Our results show that the addition of DVPI, NBE and PlGF significantly improves the screening performance of the Combined and Integrated tests, with false-positive rates about 80% lower for the same detection rate. The Integrated test achieves significantly improved screening performance compared with the Combined test, and the Integrated test with DVPI, NBE and PlGF achieves significantly improved screening performance compared with the Combined test with DVPI, NBE and PlGF. The Integrated test without the addition of the three markers has a false-positive rate about five times lower than the Combined test for the same 90% detection rate (1.2% versus 6.8%).
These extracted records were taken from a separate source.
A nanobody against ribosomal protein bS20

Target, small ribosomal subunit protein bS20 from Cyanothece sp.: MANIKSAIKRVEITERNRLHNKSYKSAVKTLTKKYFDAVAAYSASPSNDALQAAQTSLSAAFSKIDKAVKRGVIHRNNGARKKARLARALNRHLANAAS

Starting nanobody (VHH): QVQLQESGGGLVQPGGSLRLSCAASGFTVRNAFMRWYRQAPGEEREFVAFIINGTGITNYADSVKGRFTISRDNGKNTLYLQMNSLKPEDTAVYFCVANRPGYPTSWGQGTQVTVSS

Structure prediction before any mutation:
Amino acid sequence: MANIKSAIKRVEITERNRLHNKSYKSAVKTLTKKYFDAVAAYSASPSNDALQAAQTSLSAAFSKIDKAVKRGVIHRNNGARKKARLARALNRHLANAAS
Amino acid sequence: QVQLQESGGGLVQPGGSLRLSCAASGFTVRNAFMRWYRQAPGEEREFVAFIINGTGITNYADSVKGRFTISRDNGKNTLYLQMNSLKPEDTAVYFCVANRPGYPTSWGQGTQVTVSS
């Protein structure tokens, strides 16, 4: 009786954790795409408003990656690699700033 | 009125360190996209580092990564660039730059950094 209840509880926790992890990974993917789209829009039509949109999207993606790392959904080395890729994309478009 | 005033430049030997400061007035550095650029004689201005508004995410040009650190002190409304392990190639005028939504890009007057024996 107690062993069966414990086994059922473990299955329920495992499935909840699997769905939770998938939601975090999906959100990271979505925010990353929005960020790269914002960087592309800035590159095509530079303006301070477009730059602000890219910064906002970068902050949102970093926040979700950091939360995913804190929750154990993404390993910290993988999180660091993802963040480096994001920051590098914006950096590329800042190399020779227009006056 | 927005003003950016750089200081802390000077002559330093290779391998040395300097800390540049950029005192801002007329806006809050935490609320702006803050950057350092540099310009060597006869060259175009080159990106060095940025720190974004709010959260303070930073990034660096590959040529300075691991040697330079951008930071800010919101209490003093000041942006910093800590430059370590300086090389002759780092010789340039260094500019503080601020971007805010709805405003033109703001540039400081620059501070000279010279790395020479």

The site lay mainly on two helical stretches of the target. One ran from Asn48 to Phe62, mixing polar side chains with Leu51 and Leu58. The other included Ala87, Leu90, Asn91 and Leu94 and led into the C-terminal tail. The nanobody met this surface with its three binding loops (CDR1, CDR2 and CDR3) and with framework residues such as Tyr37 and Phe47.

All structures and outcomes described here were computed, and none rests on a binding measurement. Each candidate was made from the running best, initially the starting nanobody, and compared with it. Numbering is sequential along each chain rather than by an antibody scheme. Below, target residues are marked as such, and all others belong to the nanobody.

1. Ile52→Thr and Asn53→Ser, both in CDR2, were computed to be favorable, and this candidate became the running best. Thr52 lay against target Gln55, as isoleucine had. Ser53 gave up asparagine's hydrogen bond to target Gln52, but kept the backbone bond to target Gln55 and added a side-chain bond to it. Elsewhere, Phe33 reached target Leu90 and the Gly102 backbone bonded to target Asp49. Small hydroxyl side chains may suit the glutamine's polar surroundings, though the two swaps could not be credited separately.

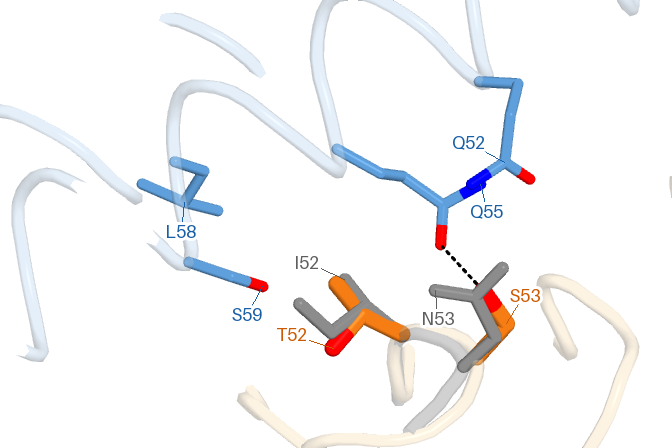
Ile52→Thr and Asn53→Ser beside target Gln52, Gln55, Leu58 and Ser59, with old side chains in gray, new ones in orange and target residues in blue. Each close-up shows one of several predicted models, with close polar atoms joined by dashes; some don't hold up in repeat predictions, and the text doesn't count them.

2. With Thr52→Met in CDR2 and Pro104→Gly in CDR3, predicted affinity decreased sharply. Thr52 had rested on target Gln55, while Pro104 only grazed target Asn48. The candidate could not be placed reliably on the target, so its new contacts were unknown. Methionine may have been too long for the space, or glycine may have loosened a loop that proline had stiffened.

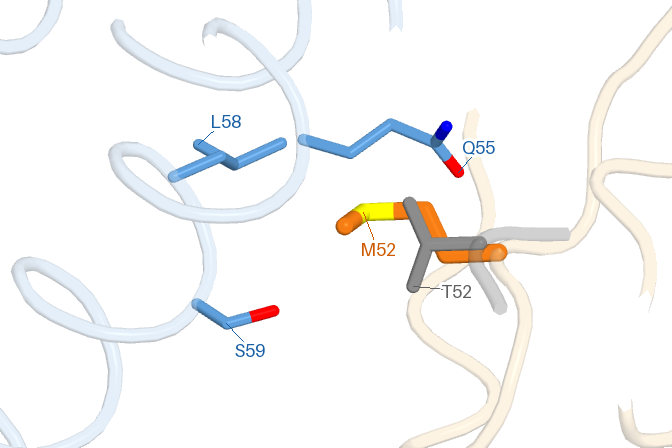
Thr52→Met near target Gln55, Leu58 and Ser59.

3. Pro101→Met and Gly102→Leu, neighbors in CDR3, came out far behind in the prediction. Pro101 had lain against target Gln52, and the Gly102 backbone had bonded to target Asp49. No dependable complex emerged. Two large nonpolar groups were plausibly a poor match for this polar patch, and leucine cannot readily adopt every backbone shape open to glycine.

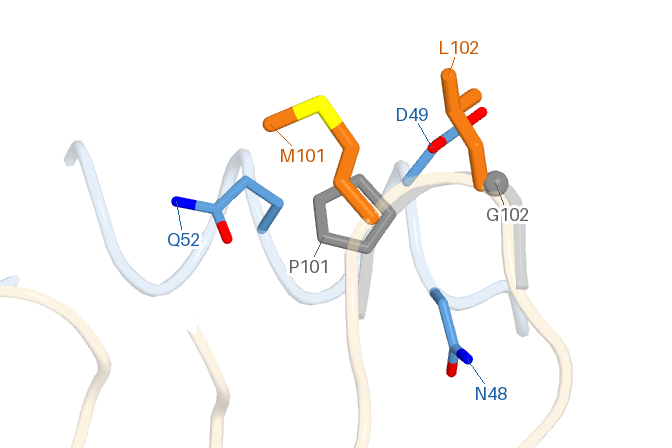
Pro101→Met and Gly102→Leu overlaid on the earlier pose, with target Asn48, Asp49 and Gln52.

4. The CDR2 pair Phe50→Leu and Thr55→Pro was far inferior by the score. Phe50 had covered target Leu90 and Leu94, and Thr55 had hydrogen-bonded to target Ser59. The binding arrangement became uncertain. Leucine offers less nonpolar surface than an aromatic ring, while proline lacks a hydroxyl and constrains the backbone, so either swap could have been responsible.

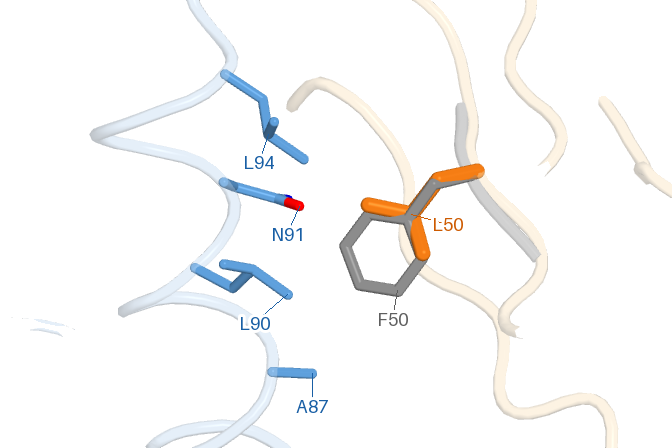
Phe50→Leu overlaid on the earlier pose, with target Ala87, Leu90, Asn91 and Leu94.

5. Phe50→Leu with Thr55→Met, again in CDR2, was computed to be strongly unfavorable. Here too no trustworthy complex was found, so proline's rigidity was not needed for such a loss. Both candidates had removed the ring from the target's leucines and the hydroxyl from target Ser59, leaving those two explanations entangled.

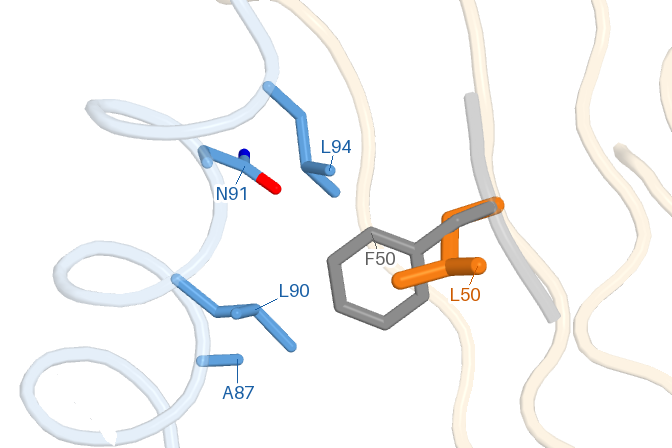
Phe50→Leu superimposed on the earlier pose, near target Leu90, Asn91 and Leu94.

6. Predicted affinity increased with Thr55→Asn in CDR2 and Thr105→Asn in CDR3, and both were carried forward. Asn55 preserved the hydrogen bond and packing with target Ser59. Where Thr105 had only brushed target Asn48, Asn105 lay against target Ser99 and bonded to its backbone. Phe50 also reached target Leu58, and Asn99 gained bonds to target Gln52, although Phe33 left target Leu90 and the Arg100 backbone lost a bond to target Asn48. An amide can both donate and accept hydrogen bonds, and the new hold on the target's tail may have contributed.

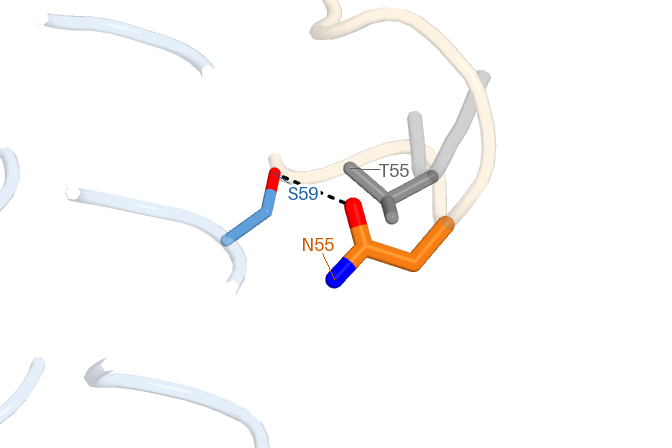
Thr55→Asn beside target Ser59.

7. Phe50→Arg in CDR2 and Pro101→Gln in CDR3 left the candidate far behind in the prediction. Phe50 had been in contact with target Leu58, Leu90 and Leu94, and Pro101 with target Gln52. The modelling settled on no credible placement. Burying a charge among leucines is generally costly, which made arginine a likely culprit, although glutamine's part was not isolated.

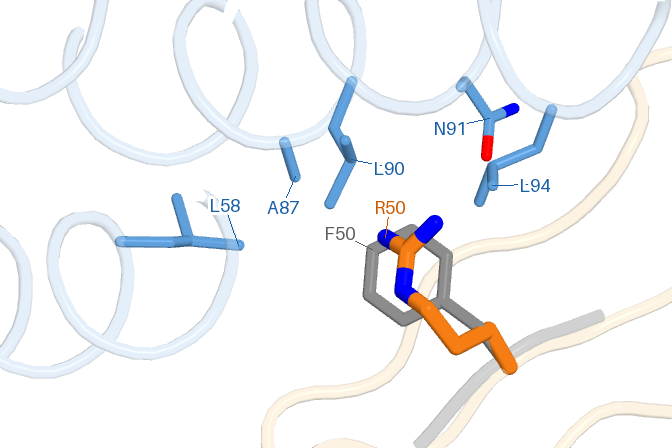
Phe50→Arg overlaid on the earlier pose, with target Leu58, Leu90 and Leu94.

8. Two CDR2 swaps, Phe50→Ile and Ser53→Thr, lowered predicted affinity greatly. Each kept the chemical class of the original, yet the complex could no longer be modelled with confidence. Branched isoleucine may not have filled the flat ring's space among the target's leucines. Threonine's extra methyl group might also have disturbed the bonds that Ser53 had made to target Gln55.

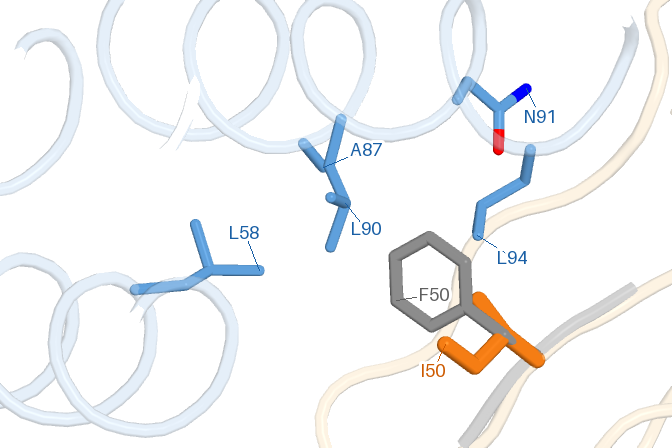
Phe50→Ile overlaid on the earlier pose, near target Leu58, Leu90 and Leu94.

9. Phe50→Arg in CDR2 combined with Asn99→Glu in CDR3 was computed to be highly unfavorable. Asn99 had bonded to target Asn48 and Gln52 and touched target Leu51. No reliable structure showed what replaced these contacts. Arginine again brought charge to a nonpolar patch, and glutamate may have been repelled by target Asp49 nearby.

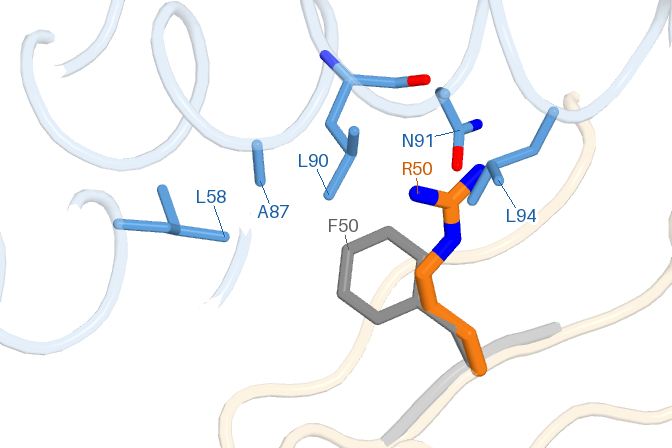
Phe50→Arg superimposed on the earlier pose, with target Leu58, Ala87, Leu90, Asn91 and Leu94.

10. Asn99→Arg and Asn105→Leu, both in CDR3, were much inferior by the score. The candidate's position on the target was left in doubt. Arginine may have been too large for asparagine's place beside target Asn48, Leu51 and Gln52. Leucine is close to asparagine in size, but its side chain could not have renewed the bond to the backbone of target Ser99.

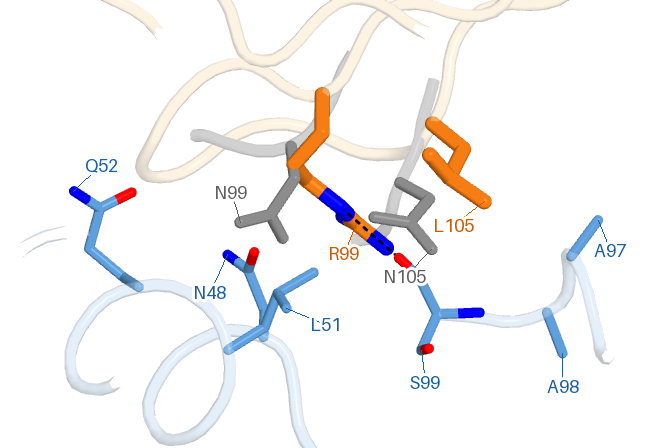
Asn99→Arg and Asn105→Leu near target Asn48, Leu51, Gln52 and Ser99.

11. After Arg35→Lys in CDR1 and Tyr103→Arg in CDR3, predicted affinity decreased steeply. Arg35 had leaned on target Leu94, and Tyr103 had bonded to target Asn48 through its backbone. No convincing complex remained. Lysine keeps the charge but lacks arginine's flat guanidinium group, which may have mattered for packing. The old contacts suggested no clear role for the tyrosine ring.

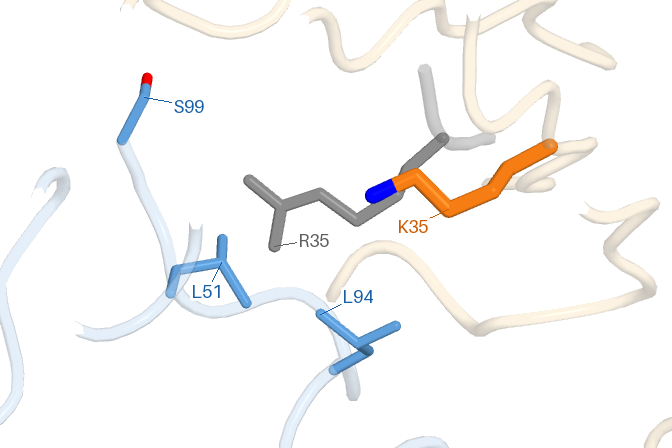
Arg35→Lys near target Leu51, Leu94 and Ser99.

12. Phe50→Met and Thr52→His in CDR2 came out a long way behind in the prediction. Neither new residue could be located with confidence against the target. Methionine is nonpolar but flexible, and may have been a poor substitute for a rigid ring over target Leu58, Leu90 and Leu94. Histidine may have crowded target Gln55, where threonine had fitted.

Similarly with the three additional markers the Integrated test has a false-positive rate five times lower than the Combined test for the same 95% detection rate (3.0% versus 0.6%).

The incremental benefits of adding NBE and DVPI measurements are useful. In experienced hands these measurements can usually be performed within 5–10 minutes, at the same time as an NT measurement. ^13,14 The cost of the ultrasound component of the Combined or Integrated tests is enormously variable between centres, but the additional cost of measuring NBE and DVPI in the same ultrasound examination used for NT measurement should not be great. PlGF is of little value at about 11 weeks’ gestation, but is useful in those pregnancies seen later in the first trimester, and the contribution to the overall cost of testing is relatively small.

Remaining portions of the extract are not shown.